Data from: The efficacy of nonpharmacologic intervention for orthostatic hypotension associated with aging
Data files
May 16, 2019 version files 58.70 KB
-
Dryad Table e1.pdf
Abstract
Objective: To determine the efficacy and safety of non-pharmacological interventions for orthostatic hypotension (OH) secondary to aging.
Methods: A total of 150 orthostatic challenges were performed in 25 older people (60-92 years) to determine cardiovascular responses to bolus-water drinking, compression stockings, abdominal compression and physical counter-manoeuvres. Primary outcome was response rate, as assessed by proportion of participants whose systolic drop improved by ≥10 mmHg.
Results: The response rate to bolus water drinking was 56% (95% confidence interval 36.7, 74.2), with standing systolic BP (SBP) increasing by 12 mmHg (95%CI 4, 20). Physical counter-manoeuvres were efficacious in 44% (95%CI 25.8, 63.3) but had little effect on standing SBP [+7.5 mmHg (95%CI -1, 16)]. Abdominal compression was efficacious in 52% (95%CI 32.9, 70.7) and improved standing SBP [+10 mmHg (95%CI 2, 8). Compression stockings were the least efficacious therapy, 32% (95%CI 16.1, 51.4) and had little effect on standing SBP [+6 mmHg (95%CI -1, 13). No intervention improved symptoms during standing.

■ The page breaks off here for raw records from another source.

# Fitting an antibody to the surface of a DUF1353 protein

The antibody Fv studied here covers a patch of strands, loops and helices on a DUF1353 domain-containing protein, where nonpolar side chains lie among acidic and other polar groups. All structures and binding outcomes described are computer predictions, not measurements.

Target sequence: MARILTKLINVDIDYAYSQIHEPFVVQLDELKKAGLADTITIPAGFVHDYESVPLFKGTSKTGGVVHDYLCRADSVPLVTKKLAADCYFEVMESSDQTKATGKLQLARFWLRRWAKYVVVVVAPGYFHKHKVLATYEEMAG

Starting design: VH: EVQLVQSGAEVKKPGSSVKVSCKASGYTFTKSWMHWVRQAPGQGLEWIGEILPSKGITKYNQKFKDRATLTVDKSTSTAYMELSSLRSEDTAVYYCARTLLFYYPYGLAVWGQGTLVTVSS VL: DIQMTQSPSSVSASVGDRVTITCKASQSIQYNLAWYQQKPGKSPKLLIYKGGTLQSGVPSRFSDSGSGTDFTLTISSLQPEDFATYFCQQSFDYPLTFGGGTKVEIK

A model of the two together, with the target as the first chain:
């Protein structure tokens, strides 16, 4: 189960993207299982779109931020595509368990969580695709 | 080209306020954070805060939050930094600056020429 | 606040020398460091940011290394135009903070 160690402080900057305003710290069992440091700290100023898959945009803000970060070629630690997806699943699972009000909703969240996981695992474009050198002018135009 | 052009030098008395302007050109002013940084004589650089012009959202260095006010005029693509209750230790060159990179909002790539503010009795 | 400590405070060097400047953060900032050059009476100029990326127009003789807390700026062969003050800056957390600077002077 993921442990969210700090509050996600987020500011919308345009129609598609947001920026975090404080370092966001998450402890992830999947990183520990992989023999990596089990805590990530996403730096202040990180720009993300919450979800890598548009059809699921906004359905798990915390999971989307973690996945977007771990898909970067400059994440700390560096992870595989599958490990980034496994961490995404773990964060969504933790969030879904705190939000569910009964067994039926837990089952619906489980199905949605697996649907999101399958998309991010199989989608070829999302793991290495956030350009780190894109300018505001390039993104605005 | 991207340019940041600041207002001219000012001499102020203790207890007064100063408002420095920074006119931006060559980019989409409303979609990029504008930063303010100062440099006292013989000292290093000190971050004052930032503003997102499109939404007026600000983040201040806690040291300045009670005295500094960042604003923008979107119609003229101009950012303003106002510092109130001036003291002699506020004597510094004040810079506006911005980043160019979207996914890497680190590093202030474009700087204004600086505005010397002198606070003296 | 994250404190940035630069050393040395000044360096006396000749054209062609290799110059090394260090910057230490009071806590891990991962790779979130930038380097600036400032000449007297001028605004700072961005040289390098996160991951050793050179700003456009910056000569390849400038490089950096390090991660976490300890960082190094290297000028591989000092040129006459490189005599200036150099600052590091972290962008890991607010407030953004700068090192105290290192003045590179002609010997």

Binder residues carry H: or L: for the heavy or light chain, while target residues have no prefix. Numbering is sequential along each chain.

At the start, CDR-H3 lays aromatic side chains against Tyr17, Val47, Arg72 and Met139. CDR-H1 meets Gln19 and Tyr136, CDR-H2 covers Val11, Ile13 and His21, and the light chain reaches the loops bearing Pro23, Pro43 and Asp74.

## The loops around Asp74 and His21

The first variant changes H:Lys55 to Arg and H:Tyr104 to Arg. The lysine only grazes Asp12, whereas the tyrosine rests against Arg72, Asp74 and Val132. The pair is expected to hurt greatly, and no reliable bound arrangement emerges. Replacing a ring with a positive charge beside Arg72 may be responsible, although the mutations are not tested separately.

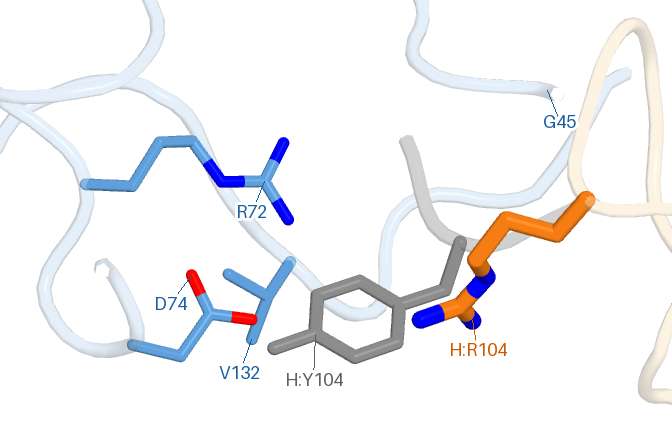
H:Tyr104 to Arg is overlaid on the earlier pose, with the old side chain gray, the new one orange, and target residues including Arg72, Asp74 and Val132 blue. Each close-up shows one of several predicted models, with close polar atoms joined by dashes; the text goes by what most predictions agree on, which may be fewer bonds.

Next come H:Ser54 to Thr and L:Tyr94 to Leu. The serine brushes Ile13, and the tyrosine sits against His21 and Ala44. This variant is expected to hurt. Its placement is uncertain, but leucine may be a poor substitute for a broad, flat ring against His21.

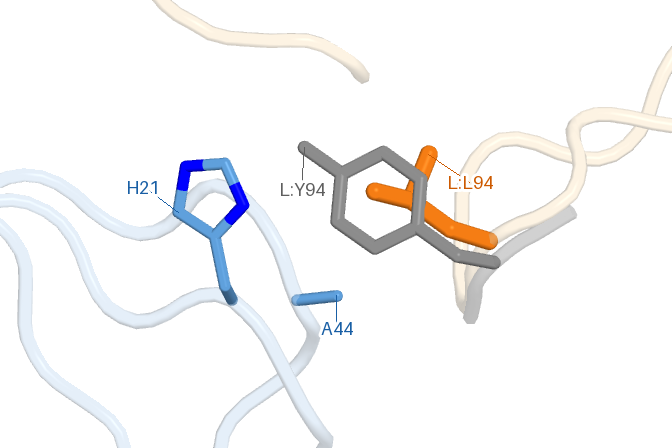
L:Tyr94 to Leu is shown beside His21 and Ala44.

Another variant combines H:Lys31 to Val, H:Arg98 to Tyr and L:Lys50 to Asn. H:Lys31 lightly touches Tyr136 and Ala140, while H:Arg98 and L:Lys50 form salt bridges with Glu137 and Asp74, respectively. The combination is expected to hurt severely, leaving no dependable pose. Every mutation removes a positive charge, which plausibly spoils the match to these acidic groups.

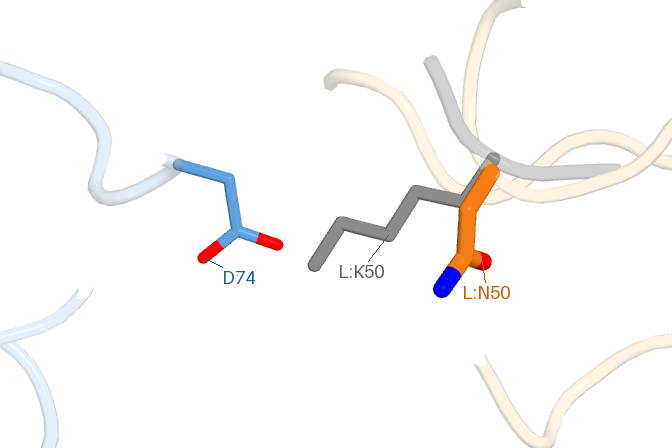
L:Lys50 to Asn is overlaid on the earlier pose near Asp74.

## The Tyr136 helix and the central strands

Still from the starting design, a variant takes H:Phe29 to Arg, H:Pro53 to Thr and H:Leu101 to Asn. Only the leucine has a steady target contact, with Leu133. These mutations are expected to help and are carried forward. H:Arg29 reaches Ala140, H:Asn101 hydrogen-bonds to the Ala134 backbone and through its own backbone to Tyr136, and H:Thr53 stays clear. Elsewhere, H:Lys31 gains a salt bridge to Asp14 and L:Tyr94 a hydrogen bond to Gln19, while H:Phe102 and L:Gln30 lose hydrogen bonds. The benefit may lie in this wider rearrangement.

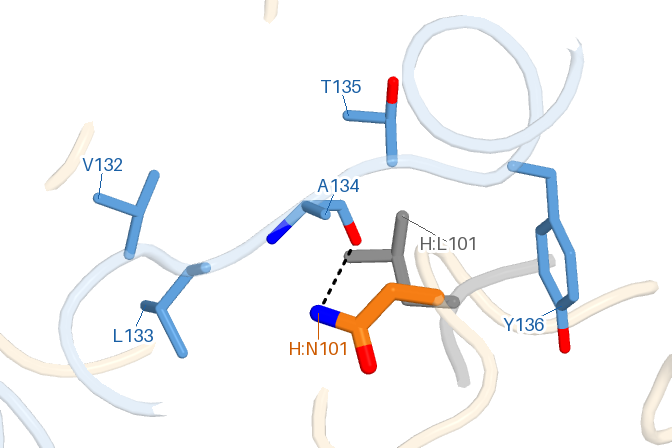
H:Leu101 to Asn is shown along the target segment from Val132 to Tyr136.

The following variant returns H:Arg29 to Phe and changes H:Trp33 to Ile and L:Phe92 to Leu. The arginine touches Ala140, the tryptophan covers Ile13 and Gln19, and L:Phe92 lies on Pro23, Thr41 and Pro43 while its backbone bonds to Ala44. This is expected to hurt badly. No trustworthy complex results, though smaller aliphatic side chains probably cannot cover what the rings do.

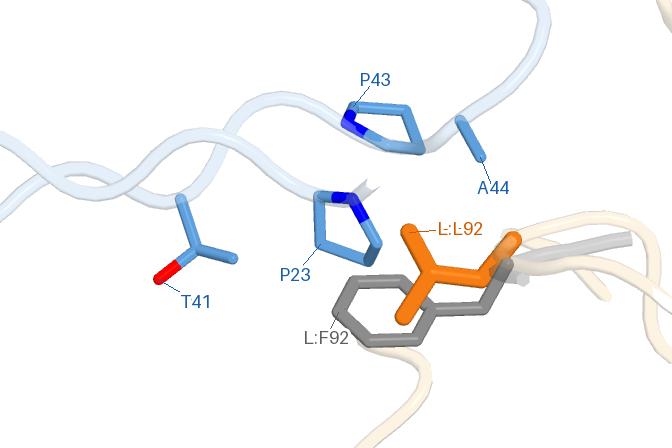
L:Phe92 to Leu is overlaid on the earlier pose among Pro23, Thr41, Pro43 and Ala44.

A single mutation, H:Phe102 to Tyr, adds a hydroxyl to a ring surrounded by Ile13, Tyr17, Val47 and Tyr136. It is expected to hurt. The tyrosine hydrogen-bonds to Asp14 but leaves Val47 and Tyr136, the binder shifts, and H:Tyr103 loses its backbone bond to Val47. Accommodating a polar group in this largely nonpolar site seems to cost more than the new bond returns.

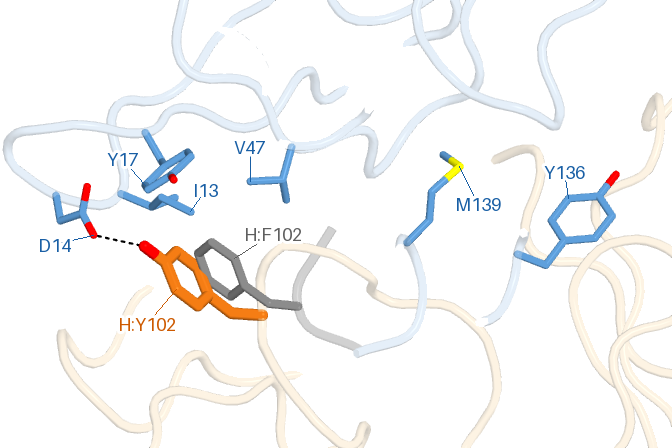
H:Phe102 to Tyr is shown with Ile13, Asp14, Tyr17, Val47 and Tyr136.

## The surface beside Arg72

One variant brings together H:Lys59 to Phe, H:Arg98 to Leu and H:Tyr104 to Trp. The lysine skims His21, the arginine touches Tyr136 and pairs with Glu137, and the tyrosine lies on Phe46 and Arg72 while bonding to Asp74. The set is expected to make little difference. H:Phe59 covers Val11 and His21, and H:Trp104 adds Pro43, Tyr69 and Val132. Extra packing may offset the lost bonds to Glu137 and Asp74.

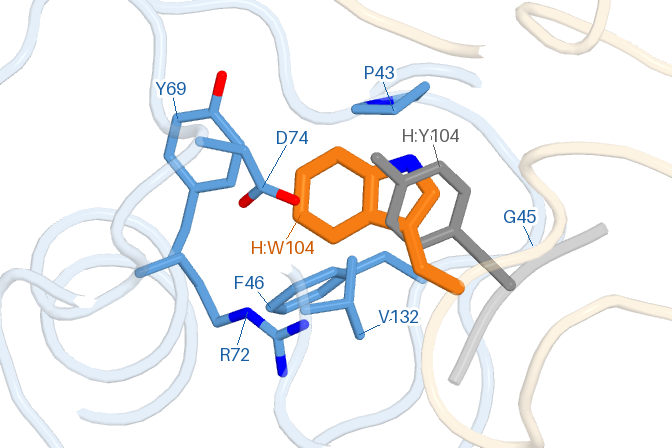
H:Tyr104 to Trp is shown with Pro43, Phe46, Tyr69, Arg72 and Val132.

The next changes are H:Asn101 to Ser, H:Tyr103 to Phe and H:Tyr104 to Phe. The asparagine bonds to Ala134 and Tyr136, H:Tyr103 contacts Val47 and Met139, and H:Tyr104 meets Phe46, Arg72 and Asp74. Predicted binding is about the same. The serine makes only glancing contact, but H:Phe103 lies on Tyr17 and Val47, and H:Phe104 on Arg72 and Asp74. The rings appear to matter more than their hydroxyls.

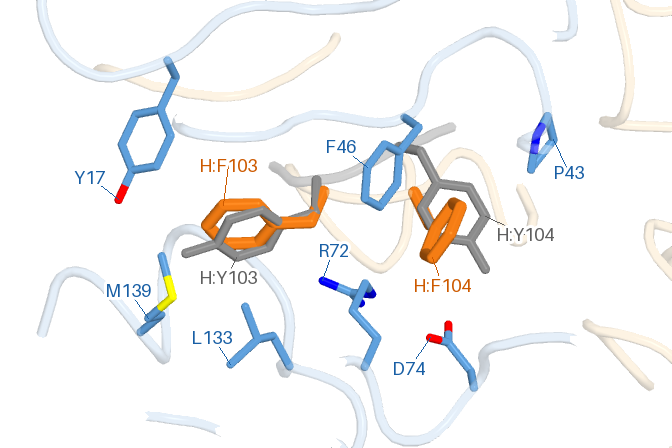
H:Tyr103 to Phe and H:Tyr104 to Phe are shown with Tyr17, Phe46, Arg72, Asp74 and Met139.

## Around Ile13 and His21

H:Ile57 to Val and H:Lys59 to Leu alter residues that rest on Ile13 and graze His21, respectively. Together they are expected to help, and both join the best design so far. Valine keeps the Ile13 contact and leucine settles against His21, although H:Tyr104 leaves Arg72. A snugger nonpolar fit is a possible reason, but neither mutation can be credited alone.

There were no adverse events.
Conclusions: Bolus water drinking should become the standard first line non-pharmacological intervention, whereas compression stockings should be disregarded in this population.
Classification of Evidence: This study provides Class III evidence that for older people with orthostatic hypotension, bolus water drinking is superior to other non-pharmacological interventions in decreasing systolic BP drop.